Rachel Roddy’s Favorite Way With Carrots – Recipe | Food


AAA: a full-size dry cell battery, a backstage pass, I hope, the Australian Archaeological Association, a Japanese rock band, Morse code for the air striker, and a trio of food writers, Ada , Anna, Anna.

Ada is Ada Boni, the Roman gastronome, magazine editor and author of several books, notably the 1925 He Talismano della Felicità. Boni hoped that her The Talisman of Happiness, a collection of 882 recipes (which was later expanded), would both preserve culinary traditions and teach, even if she didn’t view the recipes as slavish things to follow; rather, like endless creative possibilities – which to me is the beauty of the book. The volume of regional recipes of Anna Gosetti della Salda, The Italian Regional Ricette, on the other hand, may seem more prescriptive, which is largely related to the encyclopedic nature of the book. Although it does pass when you realize that the succinct nature of a recipe can be liberating, like receiving just enough advice and being told to take the plunge.

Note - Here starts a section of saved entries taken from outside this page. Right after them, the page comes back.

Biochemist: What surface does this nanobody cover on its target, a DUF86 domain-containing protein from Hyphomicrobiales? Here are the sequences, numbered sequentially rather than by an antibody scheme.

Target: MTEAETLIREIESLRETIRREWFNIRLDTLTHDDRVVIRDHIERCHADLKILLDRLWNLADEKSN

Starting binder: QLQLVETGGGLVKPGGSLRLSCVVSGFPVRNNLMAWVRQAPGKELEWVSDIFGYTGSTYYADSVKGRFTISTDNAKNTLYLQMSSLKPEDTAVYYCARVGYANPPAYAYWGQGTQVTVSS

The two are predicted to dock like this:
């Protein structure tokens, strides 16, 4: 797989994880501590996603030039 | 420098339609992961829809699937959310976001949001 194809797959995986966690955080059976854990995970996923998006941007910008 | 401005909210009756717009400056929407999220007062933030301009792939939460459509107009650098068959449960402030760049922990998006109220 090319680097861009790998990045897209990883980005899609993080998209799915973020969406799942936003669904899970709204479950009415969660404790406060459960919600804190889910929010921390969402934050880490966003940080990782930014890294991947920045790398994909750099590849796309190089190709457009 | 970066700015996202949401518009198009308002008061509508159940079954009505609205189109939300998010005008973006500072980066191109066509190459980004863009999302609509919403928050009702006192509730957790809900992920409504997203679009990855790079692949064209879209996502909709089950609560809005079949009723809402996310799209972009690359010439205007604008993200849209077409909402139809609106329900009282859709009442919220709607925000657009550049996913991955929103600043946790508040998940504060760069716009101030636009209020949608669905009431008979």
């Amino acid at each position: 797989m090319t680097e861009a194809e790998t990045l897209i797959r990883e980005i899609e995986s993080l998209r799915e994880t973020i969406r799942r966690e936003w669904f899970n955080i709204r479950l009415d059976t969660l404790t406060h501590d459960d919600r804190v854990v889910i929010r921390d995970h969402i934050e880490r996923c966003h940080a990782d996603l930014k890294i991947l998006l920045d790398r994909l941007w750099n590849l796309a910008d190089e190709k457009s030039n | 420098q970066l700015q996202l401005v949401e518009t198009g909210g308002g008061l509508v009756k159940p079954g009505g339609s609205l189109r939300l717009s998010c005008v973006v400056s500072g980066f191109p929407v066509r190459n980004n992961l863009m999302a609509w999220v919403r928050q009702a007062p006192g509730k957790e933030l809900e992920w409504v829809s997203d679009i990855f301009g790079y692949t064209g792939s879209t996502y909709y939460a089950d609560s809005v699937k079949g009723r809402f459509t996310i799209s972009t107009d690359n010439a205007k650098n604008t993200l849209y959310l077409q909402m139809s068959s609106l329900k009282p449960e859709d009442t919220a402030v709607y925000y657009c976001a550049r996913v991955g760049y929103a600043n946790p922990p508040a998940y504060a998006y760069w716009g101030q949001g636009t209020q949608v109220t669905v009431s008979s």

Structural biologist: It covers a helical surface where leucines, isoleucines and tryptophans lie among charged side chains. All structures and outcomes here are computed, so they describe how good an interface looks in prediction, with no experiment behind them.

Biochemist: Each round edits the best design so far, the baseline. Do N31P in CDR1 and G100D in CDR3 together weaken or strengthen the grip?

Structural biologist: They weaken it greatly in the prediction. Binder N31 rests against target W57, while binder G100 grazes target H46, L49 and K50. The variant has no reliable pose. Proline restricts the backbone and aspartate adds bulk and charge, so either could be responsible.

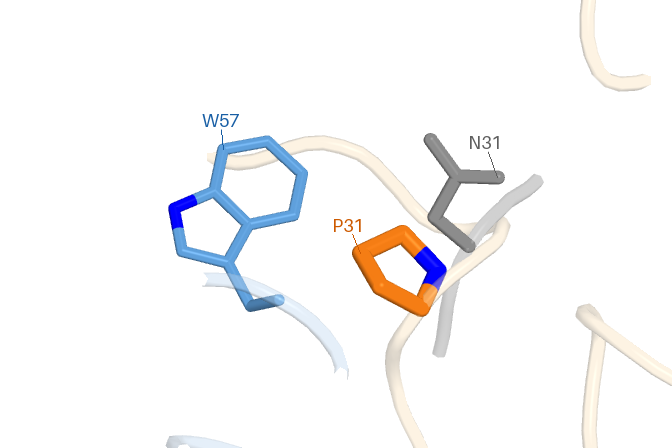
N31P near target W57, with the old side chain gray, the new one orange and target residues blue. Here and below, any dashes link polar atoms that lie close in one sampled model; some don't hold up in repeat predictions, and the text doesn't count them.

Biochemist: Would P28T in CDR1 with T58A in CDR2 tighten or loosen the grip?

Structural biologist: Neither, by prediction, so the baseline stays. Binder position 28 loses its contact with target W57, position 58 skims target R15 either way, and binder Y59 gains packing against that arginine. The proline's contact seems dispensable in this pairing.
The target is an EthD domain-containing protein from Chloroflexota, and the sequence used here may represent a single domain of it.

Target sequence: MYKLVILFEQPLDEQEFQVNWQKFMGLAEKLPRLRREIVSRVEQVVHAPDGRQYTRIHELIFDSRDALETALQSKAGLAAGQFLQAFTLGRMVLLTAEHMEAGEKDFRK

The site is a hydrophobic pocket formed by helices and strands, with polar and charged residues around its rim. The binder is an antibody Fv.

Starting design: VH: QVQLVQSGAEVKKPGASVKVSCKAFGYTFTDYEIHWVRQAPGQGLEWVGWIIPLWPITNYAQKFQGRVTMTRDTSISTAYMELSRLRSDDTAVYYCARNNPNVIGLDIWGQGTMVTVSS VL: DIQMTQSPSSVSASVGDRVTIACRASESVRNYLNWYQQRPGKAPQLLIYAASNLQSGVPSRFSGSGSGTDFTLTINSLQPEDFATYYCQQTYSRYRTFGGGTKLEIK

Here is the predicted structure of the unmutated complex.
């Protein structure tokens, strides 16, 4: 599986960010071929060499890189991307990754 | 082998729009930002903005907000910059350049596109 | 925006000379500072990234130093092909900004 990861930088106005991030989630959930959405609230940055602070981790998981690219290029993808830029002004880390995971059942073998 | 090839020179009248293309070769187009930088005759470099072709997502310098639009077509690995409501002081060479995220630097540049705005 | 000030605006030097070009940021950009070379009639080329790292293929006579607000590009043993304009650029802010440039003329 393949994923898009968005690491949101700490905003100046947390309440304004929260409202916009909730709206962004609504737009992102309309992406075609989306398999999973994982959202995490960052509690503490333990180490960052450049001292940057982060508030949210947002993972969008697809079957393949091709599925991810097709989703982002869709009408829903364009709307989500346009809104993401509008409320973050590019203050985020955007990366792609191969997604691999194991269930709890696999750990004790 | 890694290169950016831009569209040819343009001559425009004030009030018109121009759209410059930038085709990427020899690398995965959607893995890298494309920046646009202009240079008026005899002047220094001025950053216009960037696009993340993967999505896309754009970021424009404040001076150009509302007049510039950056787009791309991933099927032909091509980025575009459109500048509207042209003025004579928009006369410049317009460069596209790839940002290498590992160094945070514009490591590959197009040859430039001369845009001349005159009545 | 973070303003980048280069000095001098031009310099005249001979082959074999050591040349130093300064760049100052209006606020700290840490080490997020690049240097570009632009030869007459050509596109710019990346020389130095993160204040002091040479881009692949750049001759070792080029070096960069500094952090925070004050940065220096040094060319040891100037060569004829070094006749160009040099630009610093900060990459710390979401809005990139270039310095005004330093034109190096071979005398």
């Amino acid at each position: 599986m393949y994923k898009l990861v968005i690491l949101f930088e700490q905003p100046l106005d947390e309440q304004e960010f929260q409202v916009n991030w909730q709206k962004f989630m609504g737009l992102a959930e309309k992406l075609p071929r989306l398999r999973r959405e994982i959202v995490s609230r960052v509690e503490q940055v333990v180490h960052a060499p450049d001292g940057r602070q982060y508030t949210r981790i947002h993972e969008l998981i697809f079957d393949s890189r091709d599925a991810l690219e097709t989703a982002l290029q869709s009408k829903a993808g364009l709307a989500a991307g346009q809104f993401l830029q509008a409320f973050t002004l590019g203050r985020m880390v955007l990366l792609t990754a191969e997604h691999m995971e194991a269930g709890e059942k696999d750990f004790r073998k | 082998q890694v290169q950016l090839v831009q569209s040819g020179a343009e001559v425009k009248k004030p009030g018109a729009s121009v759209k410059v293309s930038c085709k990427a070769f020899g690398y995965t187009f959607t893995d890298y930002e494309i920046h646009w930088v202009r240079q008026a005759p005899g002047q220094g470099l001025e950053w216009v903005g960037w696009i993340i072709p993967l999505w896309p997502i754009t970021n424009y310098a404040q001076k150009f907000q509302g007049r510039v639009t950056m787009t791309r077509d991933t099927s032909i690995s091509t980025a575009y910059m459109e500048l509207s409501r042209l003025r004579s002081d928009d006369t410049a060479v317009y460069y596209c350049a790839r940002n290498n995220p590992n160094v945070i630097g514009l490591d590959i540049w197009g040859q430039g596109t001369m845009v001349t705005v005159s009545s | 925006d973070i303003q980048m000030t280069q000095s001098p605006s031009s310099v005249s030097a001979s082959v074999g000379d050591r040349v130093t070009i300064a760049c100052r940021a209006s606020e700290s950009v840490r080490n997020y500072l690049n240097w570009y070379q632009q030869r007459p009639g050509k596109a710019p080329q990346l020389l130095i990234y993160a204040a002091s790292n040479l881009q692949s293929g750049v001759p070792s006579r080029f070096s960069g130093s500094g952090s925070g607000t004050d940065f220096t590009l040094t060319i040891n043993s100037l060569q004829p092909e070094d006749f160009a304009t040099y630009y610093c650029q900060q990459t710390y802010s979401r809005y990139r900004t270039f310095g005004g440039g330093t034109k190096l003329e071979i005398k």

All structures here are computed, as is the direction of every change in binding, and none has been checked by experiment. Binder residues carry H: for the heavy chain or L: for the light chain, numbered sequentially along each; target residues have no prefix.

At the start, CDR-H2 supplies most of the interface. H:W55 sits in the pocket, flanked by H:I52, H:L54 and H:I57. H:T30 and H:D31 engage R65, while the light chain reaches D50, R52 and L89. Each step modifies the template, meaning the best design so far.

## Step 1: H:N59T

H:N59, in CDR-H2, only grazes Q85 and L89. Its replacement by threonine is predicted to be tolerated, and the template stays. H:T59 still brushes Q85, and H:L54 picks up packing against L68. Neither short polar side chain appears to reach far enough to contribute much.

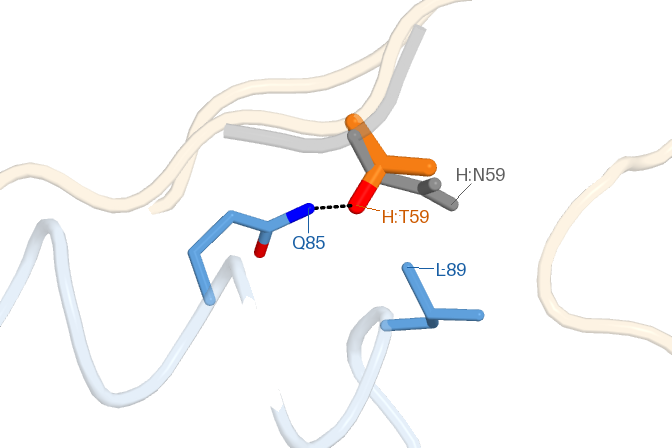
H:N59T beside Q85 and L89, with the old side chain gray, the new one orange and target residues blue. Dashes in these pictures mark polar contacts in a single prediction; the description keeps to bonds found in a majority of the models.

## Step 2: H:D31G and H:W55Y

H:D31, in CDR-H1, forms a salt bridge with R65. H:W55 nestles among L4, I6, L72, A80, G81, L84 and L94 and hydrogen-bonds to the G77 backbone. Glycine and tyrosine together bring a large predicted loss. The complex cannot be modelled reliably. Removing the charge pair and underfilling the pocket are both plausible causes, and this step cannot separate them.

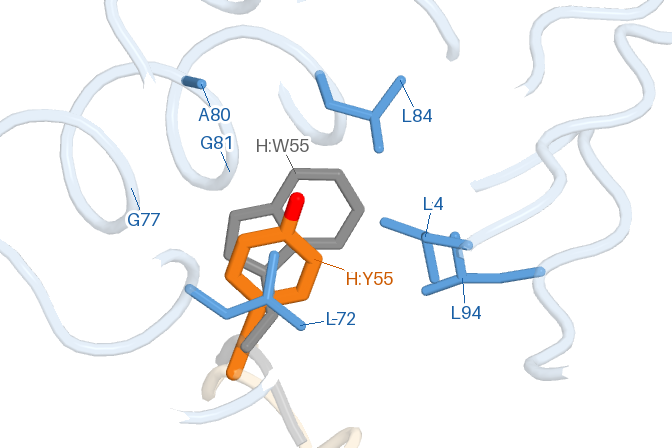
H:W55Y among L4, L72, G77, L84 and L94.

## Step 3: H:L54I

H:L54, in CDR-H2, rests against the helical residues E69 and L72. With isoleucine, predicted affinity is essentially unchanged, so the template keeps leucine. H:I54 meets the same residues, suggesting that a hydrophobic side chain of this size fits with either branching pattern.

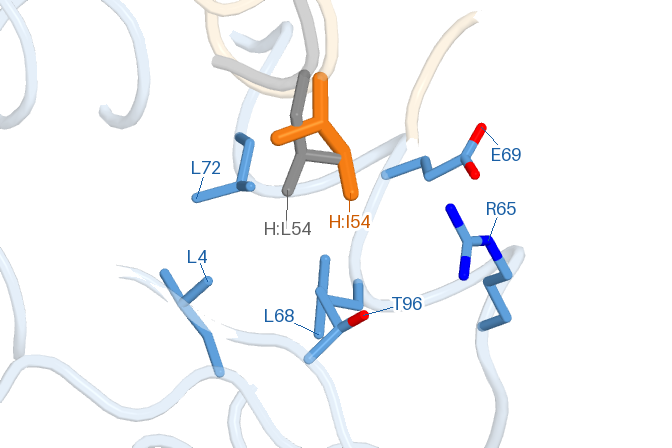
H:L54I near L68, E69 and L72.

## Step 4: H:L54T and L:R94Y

If both books are renowned for their autonomy, I think they are even better in company, and especially in that of Anna del Conte, which translates and communicates the recipes and lessons of both (and many others). with delight and wisdom. And nowhere more than in the anthology of his work, Amaretto, Apple Artichoke Cake, which is divided by ingredient.

This week, carrots! I asked all three – Ada, Anna and Anna – what to do with carrots at Christmas, and the answer was unanimous: braise them in lots of butter with liquid (which I will come back to later on. ‘hour) until they glow. But first, a word on age. Mature is better. Detailed research carried out by Hans Platenius, a research instructor at the New York Department of Vegetable Crops in 1934, showed that the sweetness of carrots is primarily controlled by the amount of sucrose they contain, which increases with age. which means their sweetness. Through extensive and continuous research in my refrigerator, I have tested this theory over and over again and can confirm that the old bent and wrinkled carrot with a black tip is almost always the sweetest and oversized carrots improve with it. age. Also, by doing the first five months of storage in a cool place, carrots will actually increase their vitamin A content. Neglecting carrots, it seems, is a good thing.

In addition to the flavor, sweetness and vitamin A, as Jane Grigson recalls in her Vegetable book, there is another advantage of maturity: resilience, as in braised in broth or, for an even richer and more festive dish, in a glass of amber marsala.

Anna (del Conte) notes that this, Ada style, is one of the best ways to cook carrots. And I agree, it brings out the best in them, while still allowing them to be themselves. Like AAA, when on their own, carrots cooked this way are even better with others: cabbage and chestnuts, spring greens and bacon, or roasted potatoes and parsnips, a stuffed bird or pumpkin – whatever. sits in the middle of your table.

Ada Boni’s carrot – Ada Boni glazed carrots with marsala

Serves 6

750g carrots
40g butter
Salt and black pepper
1 teaspoon of sugar
1 heaped teaspoon of flour
200 ml of dry marsala
, or 300 ml of vegetable or light chicken broth
1 tablespoon of chopped parsley

Peel the carrots and cut off the tips and tails. There are two cutting possibilities: cut them into 3mm thick discs or sticks, in which case cut them into 5cm long pieces, then cut each piece into sticks.

In a skillet or sauté pan, melt the butter over medium heat and add the carrots, salt, pepper and sugar, and cook, stirring, for three minutes. Sprinkle with flour, stir, then pour in the marsala and 100ml water (or use 300ml broth instead), which should just cover the carrots.

Bring to a boil, then reduce heat to low, cover the pot and cook for 15-25 minutes, lifting the lid to stir occasionally, and adding a little more liquid if you think it needs it. At the end of cooking, the carrots should be very tender with a slightly thick sauce. Add the minced parsley and more black pepper and serve.